Demonstration of a New Laser Diagnostic Based on Photodissociation Spectroscopy for Imaging Mixture Fraction in a Non-Premixed Jet Flame

Abstract

The study of turbulent combustion calls for new diagnostics that can measure multidimensional mixture fraction under a wide range of flame conditions. A laser diagnostic technique based on photodissociation spectroscopy (PDS) is proposed to address this need. This paper describes the concept of the PDS-based diagnostic, reports its experimental demonstration in a non-premixed jet flame, and assesses its performance and applicable range. This new technique is centered around the creative use of photodissociation (PD) for flow visualization. A carefully chosen PD precursor is seeded into the flow of interest to measure mixture fraction. The precursor is chosen such that (1) both the precursor itself and the products formed from the precursor (if it reacts) can be completely and rapidly photodissociated; thus, the concentration of one of the photofragments forms a conserved scalar and can be used to infer the mixture fraction, and (2) the target photofragment offers friendly spectroscopic properties (e.g., strong laser-induced fluorescence signals and/or simple signal interpretation) so multidimensional imaging can be readily obtained.

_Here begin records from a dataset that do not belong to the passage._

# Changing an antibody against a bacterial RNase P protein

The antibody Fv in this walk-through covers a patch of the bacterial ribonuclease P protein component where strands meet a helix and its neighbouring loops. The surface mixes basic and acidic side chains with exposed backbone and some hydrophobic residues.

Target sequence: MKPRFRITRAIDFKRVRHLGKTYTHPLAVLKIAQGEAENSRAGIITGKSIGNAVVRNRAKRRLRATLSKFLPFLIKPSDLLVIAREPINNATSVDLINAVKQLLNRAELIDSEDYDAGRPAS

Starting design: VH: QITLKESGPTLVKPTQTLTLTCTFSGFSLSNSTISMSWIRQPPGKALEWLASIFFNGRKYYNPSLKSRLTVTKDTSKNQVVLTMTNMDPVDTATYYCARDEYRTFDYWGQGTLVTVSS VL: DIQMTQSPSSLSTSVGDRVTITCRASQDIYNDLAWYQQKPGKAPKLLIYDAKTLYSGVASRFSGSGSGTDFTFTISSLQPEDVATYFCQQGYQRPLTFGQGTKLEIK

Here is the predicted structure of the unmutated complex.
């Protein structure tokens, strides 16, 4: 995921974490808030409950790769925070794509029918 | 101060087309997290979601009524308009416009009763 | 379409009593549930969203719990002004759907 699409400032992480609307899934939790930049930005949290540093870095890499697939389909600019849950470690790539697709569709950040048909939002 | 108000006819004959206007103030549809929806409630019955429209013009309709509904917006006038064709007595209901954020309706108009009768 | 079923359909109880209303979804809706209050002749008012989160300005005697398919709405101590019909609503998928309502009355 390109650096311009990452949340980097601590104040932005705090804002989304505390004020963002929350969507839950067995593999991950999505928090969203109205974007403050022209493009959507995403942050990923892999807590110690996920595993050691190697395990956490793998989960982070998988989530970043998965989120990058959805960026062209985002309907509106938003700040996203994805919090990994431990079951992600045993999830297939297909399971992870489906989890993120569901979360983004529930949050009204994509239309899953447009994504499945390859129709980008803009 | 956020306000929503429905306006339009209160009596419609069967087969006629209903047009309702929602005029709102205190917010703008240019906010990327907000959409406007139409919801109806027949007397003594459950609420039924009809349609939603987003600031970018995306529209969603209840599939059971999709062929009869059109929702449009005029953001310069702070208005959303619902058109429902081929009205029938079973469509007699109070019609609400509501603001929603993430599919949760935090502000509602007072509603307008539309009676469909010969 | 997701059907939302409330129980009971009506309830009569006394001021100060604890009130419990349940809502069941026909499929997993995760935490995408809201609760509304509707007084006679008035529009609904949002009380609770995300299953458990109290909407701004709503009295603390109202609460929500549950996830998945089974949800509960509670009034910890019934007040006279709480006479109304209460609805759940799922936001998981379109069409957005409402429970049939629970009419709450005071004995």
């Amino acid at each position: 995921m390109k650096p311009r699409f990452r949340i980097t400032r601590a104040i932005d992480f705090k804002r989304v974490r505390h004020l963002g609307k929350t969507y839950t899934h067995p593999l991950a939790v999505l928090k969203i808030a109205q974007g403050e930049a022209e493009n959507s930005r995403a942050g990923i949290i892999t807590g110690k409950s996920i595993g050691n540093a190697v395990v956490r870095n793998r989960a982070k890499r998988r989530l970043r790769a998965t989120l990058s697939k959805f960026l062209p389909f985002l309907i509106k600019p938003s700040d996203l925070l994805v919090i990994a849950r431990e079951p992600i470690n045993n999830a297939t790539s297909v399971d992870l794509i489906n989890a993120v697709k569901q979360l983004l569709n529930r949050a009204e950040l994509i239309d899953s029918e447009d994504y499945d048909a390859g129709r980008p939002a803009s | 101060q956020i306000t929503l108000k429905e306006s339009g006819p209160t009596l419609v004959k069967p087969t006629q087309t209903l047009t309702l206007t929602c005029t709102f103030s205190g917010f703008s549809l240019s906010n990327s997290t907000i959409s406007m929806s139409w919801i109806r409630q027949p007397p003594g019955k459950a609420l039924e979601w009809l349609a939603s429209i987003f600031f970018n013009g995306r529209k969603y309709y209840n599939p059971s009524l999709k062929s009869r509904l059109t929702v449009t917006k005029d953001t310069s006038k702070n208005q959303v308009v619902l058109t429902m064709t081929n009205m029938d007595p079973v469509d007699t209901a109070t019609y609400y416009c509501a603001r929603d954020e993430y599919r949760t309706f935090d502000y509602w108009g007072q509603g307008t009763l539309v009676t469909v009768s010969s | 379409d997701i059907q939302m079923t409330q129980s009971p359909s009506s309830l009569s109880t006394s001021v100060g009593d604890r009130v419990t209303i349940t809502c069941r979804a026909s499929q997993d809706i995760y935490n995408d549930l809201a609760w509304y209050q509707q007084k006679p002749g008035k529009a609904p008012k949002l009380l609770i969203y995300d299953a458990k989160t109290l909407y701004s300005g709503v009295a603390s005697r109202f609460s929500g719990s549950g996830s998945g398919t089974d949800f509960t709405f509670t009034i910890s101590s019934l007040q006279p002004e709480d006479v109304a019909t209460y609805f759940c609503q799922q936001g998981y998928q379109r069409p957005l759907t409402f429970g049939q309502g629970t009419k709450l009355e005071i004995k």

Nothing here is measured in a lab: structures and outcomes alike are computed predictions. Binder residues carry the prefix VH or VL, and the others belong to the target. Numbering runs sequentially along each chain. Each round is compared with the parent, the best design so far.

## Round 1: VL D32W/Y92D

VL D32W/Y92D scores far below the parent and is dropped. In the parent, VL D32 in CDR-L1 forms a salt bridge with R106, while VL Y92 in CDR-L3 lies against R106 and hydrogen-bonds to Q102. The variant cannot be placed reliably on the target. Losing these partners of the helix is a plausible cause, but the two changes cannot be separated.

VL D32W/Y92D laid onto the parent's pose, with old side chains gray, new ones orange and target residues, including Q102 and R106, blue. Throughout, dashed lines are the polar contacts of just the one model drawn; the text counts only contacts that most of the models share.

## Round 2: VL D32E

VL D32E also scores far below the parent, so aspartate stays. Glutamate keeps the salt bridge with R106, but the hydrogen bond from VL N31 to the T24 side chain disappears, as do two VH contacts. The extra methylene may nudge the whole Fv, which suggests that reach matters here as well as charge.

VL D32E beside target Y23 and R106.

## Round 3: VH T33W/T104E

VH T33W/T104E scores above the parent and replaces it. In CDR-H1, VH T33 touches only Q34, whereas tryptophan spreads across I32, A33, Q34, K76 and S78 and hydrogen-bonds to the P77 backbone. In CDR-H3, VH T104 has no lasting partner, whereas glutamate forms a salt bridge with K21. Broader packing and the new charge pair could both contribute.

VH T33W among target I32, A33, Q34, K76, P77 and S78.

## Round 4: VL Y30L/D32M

Molecular iodine (I2) was identified as a precursor satisfying both requirements and was seeded into a carbon monoxide (CO)–air jet flame for single-shot two-dimensional imaging of mixture fraction. This demonstration illustrates the potential of the PDS-based technique to overcome the limitations of existing techniques and to provide multidimensional measurements of mixture fraction in a variety of reactive flows.